Wetenschap
Ching-Yao Tang en Dr. Ke-Jung Chen van het Institute of Astronomy and Astrophysics, Academia Sinica (ASIAA) hebben aanzienlijke vooruitgang geboekt bij het decoderen van de geboortemassa van de eerste sterren met behulp van de krachtige supercomputer van Berkeley National Lab.
Dit nieuwe onderzoek wordt gerapporteerd in het laatste nummer van de Monthly Notices of the Royal Astronomical Society .
Tijdens de vroegste stadia van het heelal bestonden er na de oerknal alleen waterstof en helium, en cruciale levensondersteunende elementen zoals koolstof en zuurstof moesten nog ontstaan.
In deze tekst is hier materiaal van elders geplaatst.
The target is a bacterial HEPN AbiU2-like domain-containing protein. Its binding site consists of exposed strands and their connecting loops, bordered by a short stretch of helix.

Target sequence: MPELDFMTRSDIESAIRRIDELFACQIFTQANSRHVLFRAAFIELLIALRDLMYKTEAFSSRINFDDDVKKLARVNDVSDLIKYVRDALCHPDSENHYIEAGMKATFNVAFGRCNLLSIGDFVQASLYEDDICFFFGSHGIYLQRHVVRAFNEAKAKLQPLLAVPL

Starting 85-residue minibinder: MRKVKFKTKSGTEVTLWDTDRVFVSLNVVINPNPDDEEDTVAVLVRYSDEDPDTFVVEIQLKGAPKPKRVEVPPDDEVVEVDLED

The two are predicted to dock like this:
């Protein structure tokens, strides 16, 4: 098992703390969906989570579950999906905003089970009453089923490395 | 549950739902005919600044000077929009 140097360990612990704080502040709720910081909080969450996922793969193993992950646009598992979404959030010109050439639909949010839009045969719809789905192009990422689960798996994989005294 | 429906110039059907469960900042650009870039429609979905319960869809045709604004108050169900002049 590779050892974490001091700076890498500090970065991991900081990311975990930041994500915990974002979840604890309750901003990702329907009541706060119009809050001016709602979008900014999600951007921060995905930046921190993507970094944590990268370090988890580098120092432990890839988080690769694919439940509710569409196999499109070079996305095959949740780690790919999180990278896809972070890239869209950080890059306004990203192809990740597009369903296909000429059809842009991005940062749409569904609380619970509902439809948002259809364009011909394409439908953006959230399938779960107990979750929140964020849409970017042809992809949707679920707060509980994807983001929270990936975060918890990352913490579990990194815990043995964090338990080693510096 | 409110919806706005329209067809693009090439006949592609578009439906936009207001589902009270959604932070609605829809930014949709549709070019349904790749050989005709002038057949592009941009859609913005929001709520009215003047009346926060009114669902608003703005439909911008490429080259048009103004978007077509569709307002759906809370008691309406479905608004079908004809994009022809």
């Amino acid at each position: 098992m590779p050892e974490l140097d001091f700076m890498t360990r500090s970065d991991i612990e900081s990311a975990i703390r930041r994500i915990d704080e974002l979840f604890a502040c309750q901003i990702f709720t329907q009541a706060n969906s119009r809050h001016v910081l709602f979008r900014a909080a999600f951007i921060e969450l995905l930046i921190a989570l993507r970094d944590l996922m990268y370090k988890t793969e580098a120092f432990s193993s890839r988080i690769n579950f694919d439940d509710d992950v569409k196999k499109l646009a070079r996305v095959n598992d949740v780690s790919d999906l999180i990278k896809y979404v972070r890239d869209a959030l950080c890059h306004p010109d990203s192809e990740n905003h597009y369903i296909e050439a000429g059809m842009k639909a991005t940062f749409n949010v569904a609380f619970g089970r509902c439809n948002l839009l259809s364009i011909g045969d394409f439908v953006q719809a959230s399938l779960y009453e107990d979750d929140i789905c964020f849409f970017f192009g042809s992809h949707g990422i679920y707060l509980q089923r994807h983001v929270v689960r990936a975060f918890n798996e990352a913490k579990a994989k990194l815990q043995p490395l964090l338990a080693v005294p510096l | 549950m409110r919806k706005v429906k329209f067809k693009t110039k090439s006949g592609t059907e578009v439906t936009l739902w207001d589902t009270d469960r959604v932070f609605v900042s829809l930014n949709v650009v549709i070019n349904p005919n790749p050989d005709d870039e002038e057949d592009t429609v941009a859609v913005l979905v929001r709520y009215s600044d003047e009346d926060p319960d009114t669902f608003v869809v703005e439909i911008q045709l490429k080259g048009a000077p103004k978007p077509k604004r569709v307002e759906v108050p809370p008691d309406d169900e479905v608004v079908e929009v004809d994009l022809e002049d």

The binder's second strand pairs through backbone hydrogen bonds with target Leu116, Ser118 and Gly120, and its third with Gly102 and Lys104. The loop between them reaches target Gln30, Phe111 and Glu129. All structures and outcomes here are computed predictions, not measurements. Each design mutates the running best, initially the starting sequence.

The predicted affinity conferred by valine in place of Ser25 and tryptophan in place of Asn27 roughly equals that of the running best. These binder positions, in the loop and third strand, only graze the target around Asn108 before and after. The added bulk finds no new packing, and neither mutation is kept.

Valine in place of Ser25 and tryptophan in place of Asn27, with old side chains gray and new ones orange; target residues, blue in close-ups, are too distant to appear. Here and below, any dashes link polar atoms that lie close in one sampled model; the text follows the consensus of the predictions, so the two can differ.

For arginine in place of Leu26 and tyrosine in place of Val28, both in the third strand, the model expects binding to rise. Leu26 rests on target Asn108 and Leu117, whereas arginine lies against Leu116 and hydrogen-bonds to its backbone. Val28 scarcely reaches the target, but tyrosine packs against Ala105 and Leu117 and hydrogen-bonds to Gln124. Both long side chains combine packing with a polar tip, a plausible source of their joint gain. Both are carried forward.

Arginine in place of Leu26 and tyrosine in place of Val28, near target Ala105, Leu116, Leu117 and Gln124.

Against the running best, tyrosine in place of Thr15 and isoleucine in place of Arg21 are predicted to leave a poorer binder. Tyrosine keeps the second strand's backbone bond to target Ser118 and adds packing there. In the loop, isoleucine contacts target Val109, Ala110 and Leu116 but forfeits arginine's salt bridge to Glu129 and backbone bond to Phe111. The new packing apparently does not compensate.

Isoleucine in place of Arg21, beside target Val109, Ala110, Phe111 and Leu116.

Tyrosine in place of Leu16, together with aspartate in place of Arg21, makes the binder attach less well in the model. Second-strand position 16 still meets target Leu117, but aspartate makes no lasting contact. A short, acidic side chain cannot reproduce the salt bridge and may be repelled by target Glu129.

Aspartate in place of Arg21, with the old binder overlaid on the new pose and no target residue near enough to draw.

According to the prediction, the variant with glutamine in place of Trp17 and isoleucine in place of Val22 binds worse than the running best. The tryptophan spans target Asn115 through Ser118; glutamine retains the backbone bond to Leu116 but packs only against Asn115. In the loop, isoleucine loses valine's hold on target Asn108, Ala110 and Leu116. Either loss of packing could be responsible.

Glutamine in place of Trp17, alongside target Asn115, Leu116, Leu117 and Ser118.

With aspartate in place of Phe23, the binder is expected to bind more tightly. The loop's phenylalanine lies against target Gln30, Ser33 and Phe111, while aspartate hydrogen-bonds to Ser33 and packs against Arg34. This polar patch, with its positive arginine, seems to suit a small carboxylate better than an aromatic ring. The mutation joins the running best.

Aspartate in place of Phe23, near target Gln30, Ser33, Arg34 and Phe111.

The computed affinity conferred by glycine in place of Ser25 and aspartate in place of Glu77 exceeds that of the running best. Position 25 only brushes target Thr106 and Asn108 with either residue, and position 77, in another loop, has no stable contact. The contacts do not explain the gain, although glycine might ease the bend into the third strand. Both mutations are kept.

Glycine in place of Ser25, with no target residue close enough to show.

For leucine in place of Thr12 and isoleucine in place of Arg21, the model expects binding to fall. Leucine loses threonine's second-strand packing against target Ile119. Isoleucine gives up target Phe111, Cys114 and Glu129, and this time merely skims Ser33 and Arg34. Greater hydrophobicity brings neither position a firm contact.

Ongeveer 200 miljoen jaar later begonnen de eerste sterren, bekend als Populatie III-sterren (Pop III), zich te vormen.
Deze sterren brachten de productie van zwaardere elementen op gang door kernverbranding in hun kernen. Toen deze sterren het einde van hun levenscyclus bereikten, werden sommige sterren supernova's, waardoor krachtige explosies ontstonden die nieuw gesynthetiseerde elementen in het vroege universum verspreidden en zo de basis voor het leven vormden.
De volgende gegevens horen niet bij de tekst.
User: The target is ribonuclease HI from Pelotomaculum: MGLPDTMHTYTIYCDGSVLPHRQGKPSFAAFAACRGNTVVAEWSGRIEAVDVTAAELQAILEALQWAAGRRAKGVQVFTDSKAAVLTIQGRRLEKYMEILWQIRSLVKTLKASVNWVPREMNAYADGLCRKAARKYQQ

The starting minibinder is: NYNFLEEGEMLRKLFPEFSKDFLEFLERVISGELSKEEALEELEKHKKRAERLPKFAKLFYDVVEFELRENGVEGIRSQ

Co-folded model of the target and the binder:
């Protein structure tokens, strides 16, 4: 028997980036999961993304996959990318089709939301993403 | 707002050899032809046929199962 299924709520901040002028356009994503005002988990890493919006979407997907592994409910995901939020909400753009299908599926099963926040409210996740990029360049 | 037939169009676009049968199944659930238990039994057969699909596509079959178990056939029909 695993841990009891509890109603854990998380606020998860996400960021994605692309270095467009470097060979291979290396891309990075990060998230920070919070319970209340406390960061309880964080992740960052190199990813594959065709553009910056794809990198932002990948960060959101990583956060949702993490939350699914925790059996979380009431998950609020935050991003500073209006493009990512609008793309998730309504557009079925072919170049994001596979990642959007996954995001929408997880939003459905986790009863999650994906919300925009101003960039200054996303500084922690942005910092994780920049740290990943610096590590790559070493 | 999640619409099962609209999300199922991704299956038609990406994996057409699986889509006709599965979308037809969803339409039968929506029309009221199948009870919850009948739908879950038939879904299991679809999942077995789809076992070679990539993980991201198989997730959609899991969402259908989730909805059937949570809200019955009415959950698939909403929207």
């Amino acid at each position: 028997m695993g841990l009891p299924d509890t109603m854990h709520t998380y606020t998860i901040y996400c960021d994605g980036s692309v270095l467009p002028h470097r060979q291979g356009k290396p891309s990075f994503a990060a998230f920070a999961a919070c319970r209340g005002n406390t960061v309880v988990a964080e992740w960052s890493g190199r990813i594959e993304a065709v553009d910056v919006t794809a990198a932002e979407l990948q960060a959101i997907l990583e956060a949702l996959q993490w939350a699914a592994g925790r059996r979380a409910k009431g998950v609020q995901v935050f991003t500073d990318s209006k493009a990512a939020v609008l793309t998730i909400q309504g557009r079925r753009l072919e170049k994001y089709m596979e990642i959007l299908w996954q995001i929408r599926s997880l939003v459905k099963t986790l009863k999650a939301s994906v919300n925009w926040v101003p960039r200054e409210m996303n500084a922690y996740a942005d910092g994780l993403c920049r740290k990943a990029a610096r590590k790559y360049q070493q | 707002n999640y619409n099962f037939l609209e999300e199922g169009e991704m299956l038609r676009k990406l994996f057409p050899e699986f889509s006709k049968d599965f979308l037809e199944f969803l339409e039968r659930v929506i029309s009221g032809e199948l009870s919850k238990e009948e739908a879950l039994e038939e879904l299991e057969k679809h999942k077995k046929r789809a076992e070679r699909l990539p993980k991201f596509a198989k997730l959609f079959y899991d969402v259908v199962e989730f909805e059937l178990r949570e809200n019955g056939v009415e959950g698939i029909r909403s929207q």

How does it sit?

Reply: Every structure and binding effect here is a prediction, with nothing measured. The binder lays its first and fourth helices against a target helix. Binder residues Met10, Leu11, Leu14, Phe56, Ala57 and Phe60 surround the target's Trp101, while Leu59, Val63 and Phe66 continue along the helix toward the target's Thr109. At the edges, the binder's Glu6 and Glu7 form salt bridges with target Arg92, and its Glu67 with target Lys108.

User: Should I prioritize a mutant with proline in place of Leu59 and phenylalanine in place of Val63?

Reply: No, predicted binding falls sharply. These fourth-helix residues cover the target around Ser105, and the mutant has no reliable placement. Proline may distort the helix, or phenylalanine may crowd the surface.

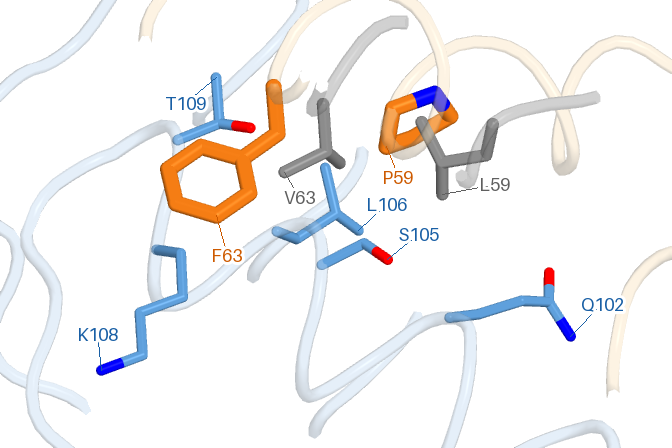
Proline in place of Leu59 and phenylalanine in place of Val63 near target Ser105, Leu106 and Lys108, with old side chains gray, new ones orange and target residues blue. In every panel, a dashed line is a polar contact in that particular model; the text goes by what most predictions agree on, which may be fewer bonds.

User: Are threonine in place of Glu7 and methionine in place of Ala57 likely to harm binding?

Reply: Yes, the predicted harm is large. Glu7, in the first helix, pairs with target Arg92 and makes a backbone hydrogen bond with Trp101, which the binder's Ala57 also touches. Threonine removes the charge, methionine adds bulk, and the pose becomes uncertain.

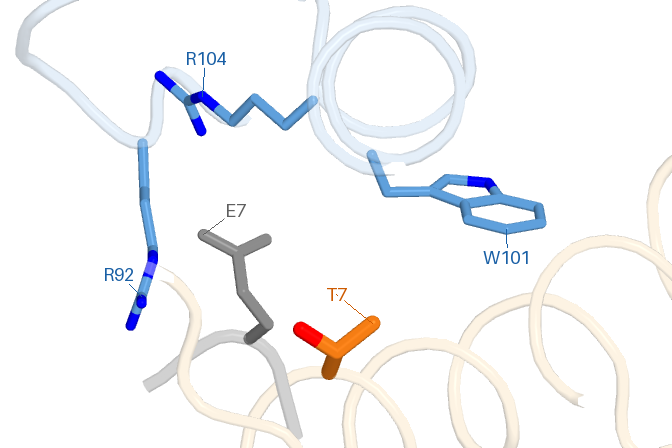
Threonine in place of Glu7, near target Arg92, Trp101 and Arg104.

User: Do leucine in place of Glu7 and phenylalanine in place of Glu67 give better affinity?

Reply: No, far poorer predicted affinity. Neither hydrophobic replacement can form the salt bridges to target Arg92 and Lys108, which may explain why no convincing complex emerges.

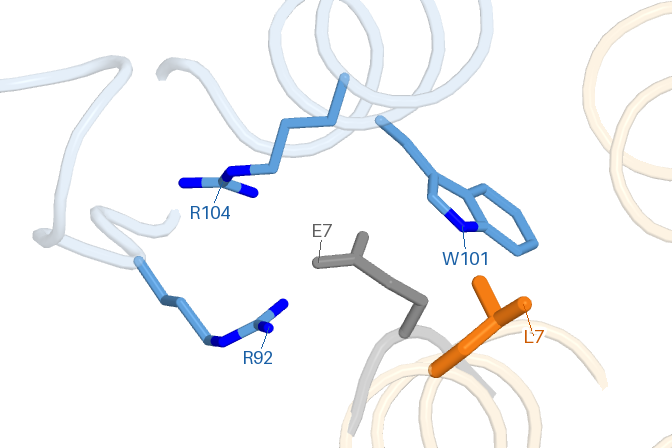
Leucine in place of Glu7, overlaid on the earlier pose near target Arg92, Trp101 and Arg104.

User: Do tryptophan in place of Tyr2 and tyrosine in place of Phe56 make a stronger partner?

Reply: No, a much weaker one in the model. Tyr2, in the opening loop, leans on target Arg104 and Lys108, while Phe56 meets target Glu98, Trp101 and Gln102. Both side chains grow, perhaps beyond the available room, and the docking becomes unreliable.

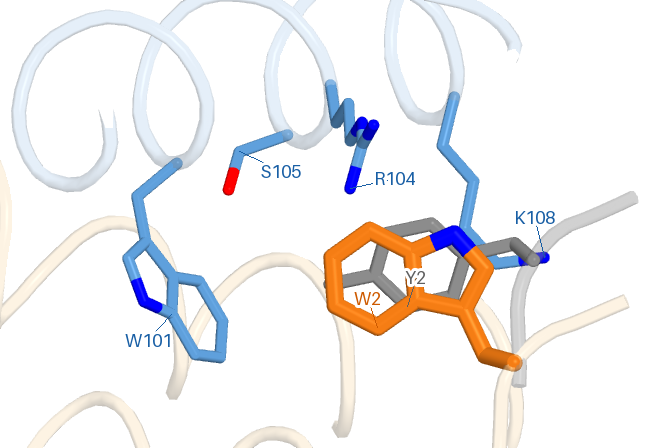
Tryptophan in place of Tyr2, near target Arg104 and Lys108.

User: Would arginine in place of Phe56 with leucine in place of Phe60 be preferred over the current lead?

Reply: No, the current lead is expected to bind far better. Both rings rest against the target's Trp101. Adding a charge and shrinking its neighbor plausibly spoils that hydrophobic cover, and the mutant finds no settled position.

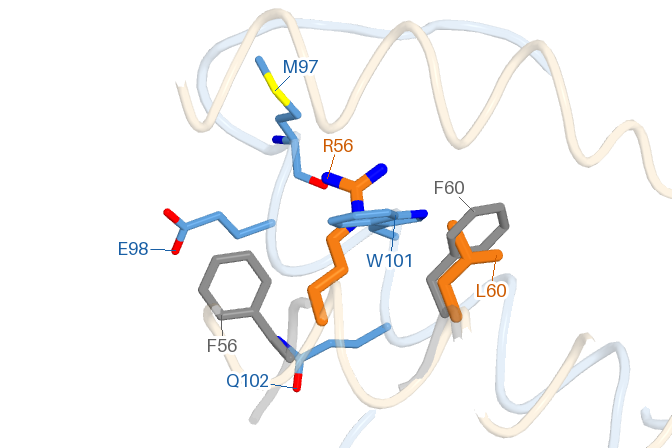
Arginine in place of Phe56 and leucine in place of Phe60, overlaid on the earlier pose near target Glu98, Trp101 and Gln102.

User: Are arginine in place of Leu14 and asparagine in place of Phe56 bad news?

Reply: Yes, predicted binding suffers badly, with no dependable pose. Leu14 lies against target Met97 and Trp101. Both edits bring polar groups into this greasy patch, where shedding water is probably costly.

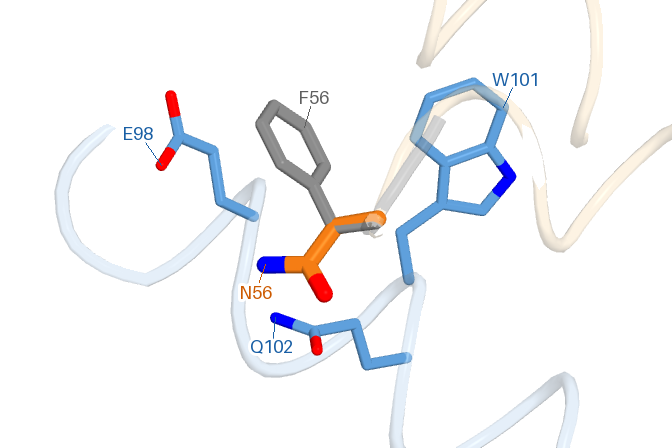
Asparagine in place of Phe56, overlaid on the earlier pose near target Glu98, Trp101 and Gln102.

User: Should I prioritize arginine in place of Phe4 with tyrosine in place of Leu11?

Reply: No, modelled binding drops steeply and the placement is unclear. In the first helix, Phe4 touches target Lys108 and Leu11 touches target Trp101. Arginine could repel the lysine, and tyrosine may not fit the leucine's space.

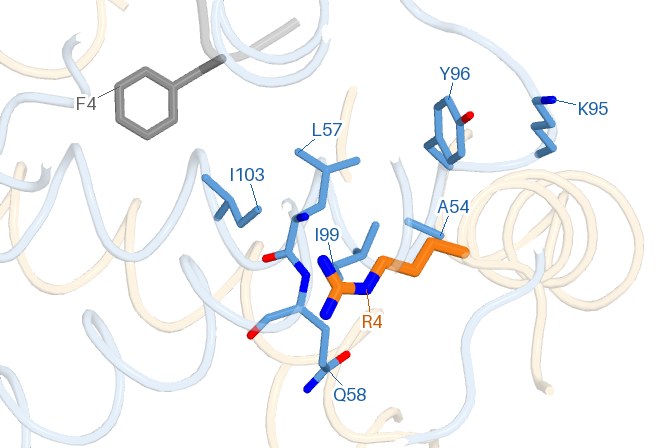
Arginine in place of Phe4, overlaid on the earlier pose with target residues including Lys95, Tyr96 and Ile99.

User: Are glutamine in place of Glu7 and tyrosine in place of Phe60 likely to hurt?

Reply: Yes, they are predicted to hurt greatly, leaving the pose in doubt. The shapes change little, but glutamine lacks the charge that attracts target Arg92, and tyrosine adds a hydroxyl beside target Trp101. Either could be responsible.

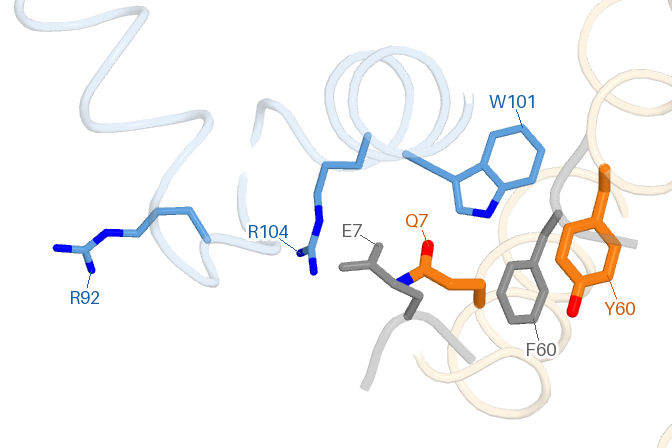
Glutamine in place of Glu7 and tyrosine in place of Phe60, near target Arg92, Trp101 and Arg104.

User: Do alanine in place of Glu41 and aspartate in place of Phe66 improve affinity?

Het type supernova dat optreedt, hangt af van de massa van de eerste ster bij zijn ondergang, wat resulteert in verschillende patronen van chemische overvloed. Waarnemingen van extreem metaalarme (EMP) sterren, gevormd na de eerste sterren en hun supernova's, zijn cruciaal geweest bij het schatten van de typische massa van de eerste sterren. Observationeel suggereert de elementaire overvloed aan EMP-sterren dat de eerste sterren massa's hadden variërend van 12 tot 60 zonsmassa's.
Eerdere kosmologische simulaties suggereerden echter een topzware en breed verspreide massafunctie voor de eerste sterren, variërend van 50 tot 1.000 zonsmassa's. Deze aanzienlijke massale discrepantie tussen simulaties en observaties heeft astrofysici al meer dan tien jaar verbijsterd.
Ching-Yao Tang en Ke-Jung Chen gebruikten de krachtige supercomputer van het Berkeley National Lab om 's werelds eerste hoge-resolutie 3D-hydrodynamica-simulaties van turbulente stervormende wolken voor de eerste sterren te maken. Hun resultaten geven aan dat supersonische turbulentie de stervormende wolken effectief in verschillende klonten fragmenteert, elk met dichte kernen variërend van 22 tot 175 zonsmassa’s, die voorbestemd zijn om de eerste sterren te vormen met een massa van ongeveer 8 tot 58 zonsmassa’s die goed overeenkomen met de waarneming. .
Bovendien kunnen de onderzoekers, als de turbulentie zwak of onopgelost is in de simulaties, vergelijkbare resultaten uit eerdere simulaties reproduceren. Dit resultaat benadrukt eerst het belang van turbulentie bij de eerste stervorming en biedt een veelbelovend pad om de theoretische massaschaal van de eerste sterren te verkleinen. Het verzoent met succes de massadiscrepantie tussen simulaties en waarnemingen, waardoor een sterke theoretische basis wordt gelegd voor de eerste stervorming.